Over the next two years, both Father Kapaun and that prayer card got a workout, never more so than on the days leading to his final test. Father Hotze needed to pass a Spanish exam. Easy, huh? Not for him. Foreign languages were his most glaring weaknesses. He had already taken the translation test twice before; he had flamed out. So Father Hotze prayed hard to Father Kapaun, as did his classmates who knew of his devotion to the Kansas chaplain. They stood outside the classroom where he was taking the test with bowed heads and closed eyes and asked that Father Kapaun intercede on their friend’s behalf.
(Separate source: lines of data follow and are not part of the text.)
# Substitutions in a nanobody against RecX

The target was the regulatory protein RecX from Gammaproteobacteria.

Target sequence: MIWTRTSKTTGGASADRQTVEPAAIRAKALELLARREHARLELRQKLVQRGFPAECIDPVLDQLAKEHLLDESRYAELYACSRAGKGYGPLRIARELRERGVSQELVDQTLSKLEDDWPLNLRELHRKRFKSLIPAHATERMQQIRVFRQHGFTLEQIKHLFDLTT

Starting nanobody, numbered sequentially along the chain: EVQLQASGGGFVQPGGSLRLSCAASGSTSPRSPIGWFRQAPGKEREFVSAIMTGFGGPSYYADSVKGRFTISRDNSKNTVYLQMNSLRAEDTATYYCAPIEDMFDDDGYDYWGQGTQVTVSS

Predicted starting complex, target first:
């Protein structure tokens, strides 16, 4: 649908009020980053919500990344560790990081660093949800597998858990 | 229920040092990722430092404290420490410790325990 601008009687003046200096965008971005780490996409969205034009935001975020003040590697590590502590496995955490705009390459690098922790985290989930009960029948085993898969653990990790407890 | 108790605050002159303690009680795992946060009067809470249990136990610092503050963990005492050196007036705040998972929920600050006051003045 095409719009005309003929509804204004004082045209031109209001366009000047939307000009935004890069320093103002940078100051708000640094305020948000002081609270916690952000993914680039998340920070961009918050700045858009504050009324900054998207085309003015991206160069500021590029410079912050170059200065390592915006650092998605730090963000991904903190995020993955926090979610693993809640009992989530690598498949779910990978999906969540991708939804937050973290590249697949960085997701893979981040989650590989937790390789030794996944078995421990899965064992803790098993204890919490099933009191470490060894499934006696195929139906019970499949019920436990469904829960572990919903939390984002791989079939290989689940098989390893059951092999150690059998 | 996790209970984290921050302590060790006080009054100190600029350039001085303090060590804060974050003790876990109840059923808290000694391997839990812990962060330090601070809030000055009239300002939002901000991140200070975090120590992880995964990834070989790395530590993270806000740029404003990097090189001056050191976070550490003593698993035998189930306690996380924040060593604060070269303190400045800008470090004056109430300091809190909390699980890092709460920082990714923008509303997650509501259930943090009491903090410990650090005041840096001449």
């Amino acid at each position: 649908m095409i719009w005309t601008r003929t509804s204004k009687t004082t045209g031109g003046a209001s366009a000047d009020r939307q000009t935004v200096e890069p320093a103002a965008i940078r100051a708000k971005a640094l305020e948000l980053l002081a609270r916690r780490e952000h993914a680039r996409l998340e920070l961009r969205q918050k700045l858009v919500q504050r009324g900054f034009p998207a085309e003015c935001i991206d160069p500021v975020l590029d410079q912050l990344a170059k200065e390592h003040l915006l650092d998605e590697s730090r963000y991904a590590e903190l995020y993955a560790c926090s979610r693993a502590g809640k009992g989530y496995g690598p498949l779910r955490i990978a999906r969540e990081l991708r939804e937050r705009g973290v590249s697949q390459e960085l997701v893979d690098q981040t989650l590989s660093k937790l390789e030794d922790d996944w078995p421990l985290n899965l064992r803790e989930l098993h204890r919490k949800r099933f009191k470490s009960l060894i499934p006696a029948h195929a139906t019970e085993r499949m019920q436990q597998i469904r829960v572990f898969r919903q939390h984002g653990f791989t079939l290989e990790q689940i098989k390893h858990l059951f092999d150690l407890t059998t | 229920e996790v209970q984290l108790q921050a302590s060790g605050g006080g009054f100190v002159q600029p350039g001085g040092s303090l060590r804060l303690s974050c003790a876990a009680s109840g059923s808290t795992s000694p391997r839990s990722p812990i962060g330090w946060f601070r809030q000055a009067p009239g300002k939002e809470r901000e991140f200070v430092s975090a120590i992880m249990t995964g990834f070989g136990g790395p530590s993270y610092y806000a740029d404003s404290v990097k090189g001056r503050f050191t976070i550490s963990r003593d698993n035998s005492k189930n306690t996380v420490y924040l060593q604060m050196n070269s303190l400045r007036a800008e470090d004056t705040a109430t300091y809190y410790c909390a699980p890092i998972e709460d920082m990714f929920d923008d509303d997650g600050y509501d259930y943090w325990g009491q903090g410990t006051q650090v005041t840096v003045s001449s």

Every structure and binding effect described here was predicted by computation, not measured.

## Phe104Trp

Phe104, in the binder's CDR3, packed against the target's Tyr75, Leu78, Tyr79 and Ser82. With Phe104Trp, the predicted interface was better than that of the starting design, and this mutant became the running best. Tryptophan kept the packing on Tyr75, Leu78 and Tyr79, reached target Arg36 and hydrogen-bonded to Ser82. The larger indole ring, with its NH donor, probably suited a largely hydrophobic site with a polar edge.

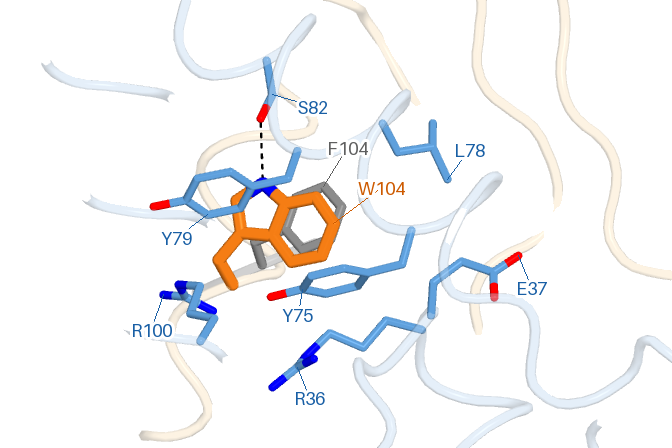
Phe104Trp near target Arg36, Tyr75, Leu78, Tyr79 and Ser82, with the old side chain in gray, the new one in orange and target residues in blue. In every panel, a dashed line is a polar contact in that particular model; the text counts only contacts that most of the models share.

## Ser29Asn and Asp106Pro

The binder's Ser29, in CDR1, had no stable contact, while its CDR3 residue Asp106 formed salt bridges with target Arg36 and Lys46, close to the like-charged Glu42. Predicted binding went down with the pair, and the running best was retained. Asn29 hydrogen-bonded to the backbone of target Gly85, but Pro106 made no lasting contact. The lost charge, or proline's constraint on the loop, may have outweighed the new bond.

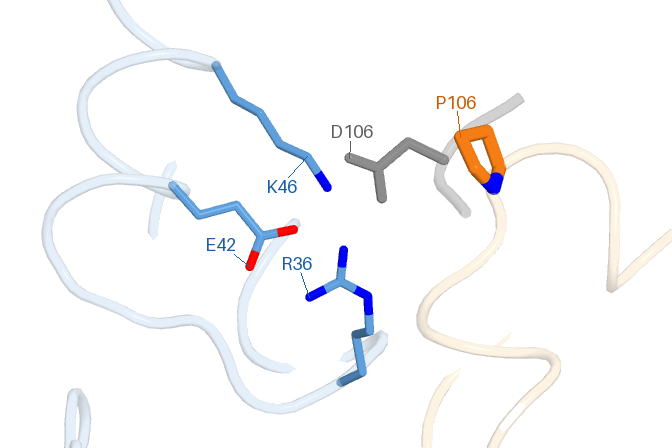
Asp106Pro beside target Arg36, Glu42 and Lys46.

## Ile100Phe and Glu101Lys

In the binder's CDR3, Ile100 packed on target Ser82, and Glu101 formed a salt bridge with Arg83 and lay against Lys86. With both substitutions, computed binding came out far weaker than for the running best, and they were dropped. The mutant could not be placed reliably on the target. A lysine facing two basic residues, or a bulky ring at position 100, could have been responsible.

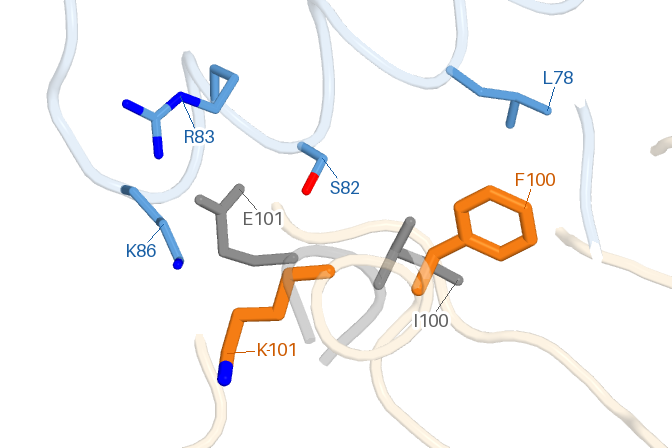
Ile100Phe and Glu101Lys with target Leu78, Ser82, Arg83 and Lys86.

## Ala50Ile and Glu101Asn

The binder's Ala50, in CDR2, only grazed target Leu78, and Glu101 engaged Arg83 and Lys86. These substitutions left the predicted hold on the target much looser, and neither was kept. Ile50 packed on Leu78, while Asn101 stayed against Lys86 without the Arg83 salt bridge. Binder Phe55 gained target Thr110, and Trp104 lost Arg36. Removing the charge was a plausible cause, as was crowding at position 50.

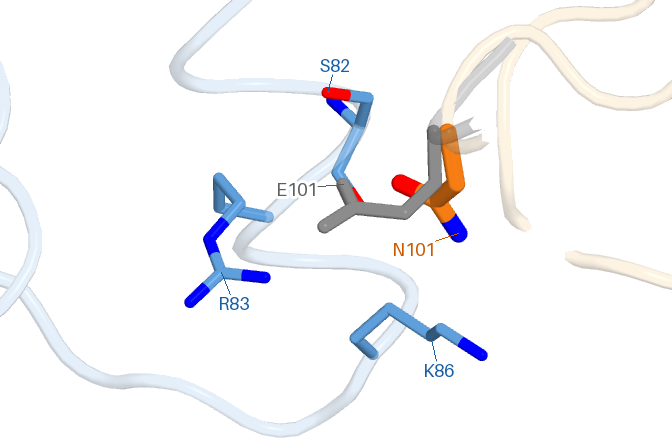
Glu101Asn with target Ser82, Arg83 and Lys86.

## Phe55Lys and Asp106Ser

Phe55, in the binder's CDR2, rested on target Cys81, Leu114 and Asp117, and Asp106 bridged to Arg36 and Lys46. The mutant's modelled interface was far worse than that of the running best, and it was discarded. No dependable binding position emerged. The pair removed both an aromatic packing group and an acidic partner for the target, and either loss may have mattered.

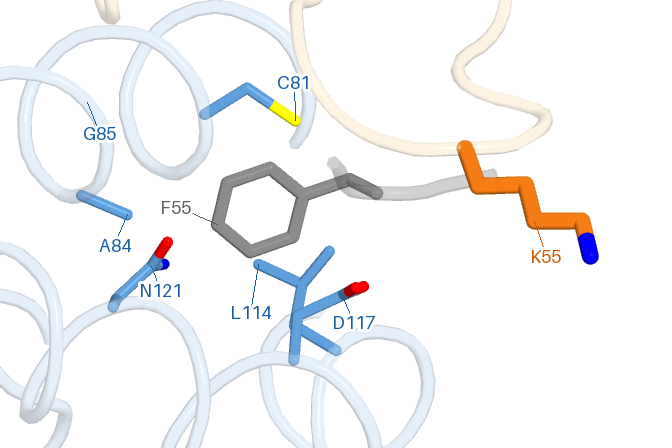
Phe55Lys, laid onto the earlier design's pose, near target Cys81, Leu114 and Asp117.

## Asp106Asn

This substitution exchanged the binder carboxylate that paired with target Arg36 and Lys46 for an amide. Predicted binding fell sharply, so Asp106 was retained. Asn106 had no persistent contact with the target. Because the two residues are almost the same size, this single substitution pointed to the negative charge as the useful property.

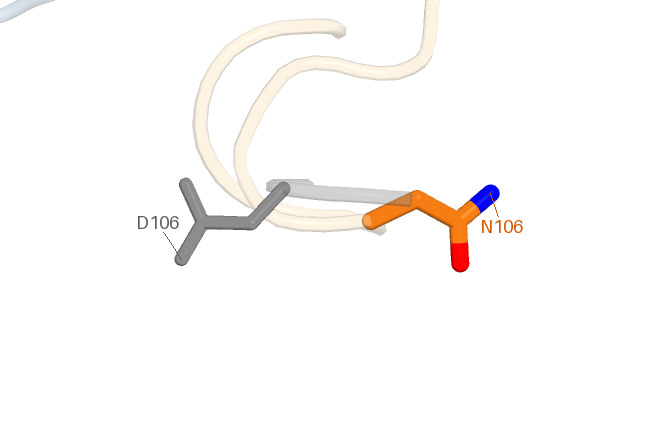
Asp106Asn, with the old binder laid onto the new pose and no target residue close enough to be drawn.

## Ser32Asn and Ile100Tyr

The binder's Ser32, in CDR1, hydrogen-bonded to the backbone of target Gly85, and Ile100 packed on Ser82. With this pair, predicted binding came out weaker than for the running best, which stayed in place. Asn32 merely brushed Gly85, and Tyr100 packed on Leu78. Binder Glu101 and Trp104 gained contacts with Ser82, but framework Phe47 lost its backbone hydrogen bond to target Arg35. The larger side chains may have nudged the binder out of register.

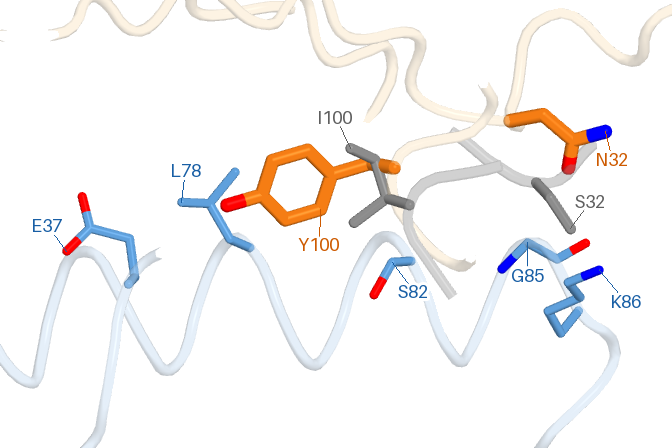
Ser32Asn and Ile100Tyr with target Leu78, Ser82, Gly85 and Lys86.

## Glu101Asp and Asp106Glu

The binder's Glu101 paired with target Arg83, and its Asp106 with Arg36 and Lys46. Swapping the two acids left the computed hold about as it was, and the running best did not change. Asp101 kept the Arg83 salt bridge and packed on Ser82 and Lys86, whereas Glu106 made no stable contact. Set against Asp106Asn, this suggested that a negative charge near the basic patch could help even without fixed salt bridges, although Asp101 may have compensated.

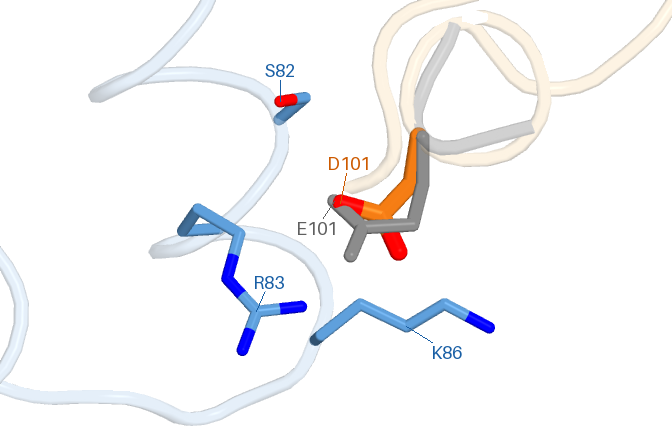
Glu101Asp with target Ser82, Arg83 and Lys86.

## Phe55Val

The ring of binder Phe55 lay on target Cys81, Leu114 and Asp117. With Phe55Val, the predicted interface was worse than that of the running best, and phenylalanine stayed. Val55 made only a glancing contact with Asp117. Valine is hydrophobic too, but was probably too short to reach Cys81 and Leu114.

Father Hotze did his best and turned in his test to the instructor. What was done was done. His academic fate was now in God’s hands. He headed out to join his classmates for a beer at happy hour in their favorite saloon to celebrate their shared academic achievement. Father Hotze did not get far. Monsignor Green, the head of the language department, caught him on the steps of the building and asked for a word.
“Are you going on for a PhD?” the professor asked.
“No,” said Father Hotze, “this is it for me.”
The professor narrowed his eyes.
“Good,” the monsignor said. “You got maybe two translations right, but I’m going to pass you. Don’t ever let me see you back here again.”
Father Hotze was awarded his JCL, a degree that he still believed he had no use for (and nearly didn’t acquire), and returned to Kansas. He was sent to Newton, a town of no more than nineteen thousand, north of Wichita, to become the pastor at Our Lady of Guadalupe Parish. For four years, no one ever asked him a single question about canon law.
In the fall of 2001, however, Father Hotze was summoned to the chancery by Bishop Thomas Olmsted, who had just been elevated to the rank of bishop and was overseeing a diocese for the first time. He was a fellow Kansan, and he held a doctorate in canon law from Pontifical Gregorian University in Rome, Italy, which was created in the sixteenth century by Saint Ignatius of Loyola, the founder of the Jesuit order. Bishop Olmsted’s intellect was matched by his ambition: he had been an official in the Vatican Secretariat of State for more than a decade in Rome. Bishop Olmsted asked Father Hotze what he knew about Father Kapaun.
Father Hotze told him about his deep devotion to the priest, and they shared a laugh at how Father Kapaun had interceded in his Spanish test. Bishop Olmsted was contemplating a campaign to have the hero of the Kansas plains presented to the Vatican’s Congregation for the Causes of Saints to be considered for sainthood. He had a job for Father Hotze for the cause of Father Kapaun, one with a fancy title: Episcopal Delegate. Bishop Olmsted was not the first Catholic clergyman to champion Father Kapaun. It was not a new thought—the Archdiocese for the Military Services had first taken up his cause, and, in 1993, Father Kapaun cleared the first step on the road to sainthood when Pope John Paul II declared him a Servant of God. But a campaign for sainthood demands money and manpower. Both had been in short supply, so the cause of Father Kapaun had stalled.